What is needed is an exact copy of the lines in the entries below from the one holding "Set against the" through the one holding "Y31M with target", pictures excluded.

Records from a data collection:
◇ ◇ ◇

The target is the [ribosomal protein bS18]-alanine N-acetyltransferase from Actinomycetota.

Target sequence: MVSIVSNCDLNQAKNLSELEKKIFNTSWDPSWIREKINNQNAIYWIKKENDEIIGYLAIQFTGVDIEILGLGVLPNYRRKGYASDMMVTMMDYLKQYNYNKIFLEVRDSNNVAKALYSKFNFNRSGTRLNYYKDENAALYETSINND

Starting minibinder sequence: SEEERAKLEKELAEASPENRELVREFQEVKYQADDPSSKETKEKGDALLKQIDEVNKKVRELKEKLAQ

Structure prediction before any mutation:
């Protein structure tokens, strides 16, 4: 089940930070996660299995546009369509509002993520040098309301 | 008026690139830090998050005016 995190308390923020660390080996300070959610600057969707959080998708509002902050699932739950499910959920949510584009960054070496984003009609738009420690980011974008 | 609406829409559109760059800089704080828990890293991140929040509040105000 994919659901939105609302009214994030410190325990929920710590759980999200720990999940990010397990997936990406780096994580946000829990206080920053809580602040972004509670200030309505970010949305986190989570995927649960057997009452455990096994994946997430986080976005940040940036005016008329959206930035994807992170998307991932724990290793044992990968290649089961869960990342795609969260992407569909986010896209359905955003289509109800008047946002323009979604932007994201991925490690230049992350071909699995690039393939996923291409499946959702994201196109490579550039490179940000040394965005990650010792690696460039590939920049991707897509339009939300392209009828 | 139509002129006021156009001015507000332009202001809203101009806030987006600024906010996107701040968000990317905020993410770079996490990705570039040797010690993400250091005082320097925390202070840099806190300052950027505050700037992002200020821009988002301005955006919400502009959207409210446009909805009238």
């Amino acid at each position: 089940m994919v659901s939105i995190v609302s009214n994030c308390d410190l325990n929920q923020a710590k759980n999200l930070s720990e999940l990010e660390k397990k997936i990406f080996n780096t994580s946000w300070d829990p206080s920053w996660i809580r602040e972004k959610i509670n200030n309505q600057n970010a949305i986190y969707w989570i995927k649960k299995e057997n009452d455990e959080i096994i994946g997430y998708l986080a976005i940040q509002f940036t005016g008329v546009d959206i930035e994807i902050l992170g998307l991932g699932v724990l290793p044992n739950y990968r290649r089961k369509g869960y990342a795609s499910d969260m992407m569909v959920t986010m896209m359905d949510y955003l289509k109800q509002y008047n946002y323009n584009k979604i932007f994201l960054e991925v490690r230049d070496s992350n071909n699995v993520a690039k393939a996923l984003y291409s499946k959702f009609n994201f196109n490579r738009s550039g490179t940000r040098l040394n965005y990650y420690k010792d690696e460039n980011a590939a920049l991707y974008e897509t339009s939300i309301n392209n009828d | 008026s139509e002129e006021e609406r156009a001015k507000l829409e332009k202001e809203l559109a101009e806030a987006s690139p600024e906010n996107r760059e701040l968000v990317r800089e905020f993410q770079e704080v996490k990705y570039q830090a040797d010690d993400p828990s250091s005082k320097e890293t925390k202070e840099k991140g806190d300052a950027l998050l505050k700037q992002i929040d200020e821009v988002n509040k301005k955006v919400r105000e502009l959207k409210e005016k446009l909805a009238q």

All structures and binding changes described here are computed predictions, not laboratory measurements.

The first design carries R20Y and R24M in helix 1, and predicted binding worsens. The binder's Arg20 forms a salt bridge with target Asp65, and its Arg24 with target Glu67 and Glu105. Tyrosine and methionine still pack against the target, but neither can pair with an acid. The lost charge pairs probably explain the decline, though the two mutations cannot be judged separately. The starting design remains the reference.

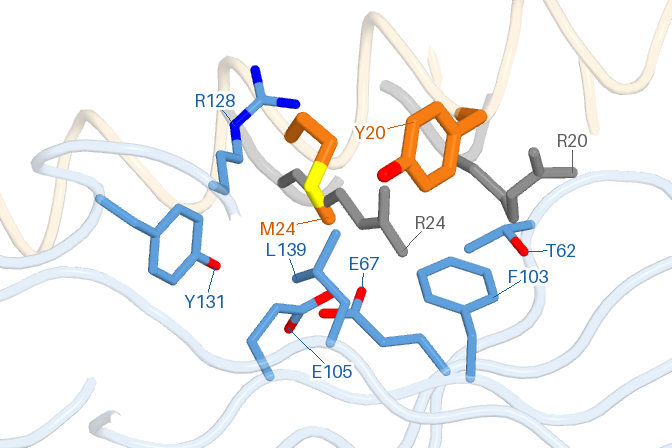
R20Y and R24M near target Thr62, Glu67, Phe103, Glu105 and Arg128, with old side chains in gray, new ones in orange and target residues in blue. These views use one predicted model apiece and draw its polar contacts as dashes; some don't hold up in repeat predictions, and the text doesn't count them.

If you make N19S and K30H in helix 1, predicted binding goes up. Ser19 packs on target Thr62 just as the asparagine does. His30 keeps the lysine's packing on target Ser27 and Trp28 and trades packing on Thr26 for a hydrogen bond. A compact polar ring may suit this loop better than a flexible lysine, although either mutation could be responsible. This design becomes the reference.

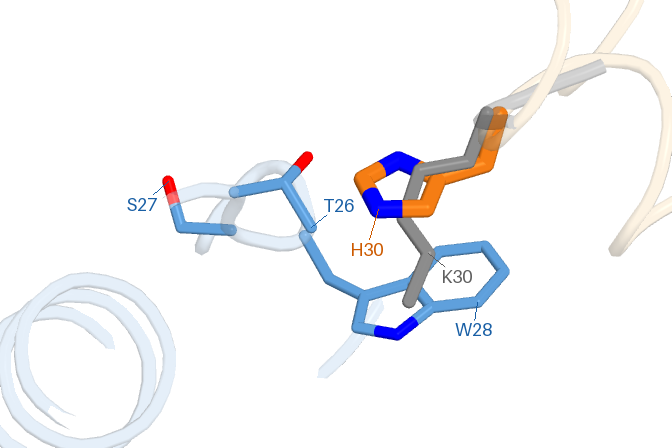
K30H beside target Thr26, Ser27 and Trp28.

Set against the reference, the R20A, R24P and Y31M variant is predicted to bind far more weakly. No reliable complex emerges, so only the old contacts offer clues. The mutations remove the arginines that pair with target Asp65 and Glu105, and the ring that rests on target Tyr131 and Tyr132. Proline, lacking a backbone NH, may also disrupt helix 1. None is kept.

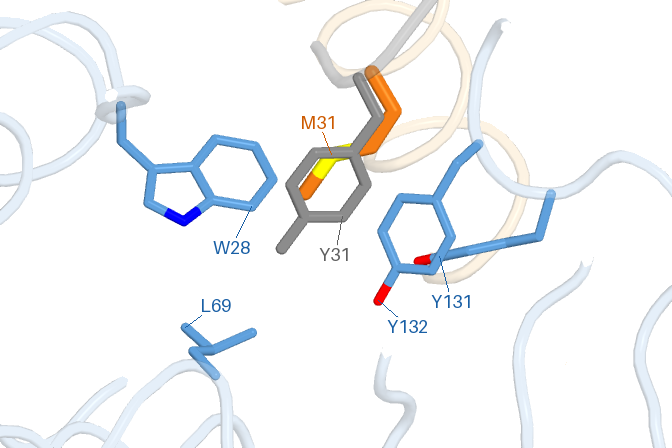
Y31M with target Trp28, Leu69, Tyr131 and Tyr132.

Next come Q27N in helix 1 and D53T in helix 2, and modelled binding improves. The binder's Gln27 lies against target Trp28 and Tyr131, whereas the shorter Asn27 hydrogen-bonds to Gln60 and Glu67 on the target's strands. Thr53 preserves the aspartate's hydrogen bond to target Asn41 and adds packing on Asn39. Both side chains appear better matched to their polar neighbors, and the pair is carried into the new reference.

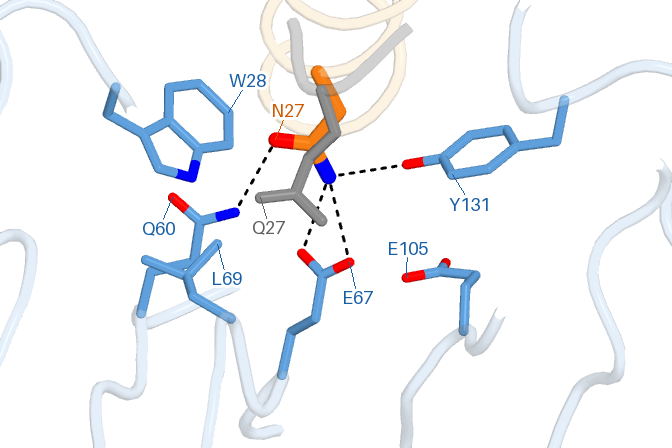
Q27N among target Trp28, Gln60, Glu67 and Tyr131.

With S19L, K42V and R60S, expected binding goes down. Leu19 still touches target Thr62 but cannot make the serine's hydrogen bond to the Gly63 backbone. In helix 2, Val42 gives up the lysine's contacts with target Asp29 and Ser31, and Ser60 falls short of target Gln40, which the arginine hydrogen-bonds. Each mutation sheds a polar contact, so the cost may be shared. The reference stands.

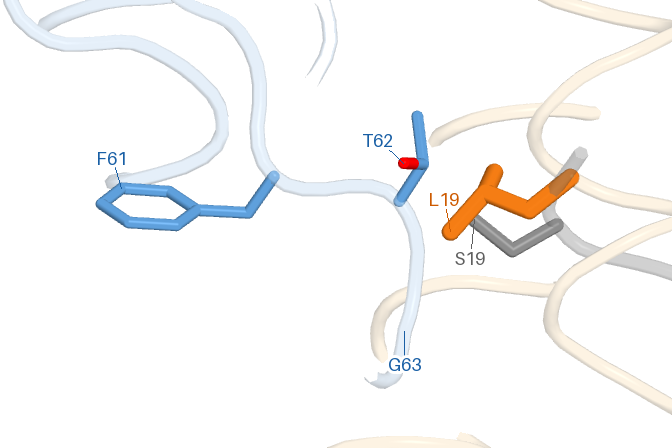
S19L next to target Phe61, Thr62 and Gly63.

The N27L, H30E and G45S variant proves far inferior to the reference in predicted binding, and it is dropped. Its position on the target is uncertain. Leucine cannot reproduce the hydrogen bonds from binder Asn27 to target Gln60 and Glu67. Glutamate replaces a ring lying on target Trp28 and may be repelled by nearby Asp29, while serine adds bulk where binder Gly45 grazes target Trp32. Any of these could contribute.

◇ ◇ ◇

Solution for this problem ->
Set against the reference, the R20A, R24P and Y31M variant is predicted to bind far more weakly. No reliable complex emerges, so only the old contacts offer clues. The mutations remove the arginines that pair with target Asp65 and Glu105, and the ring that rests on target Tyr131 and Tyr132. Proline, lacking a backbone NH, may also disrupt helix 1. None is kept.

Y31M with target Trp28, Leu69, Tyr131 and Tyr132.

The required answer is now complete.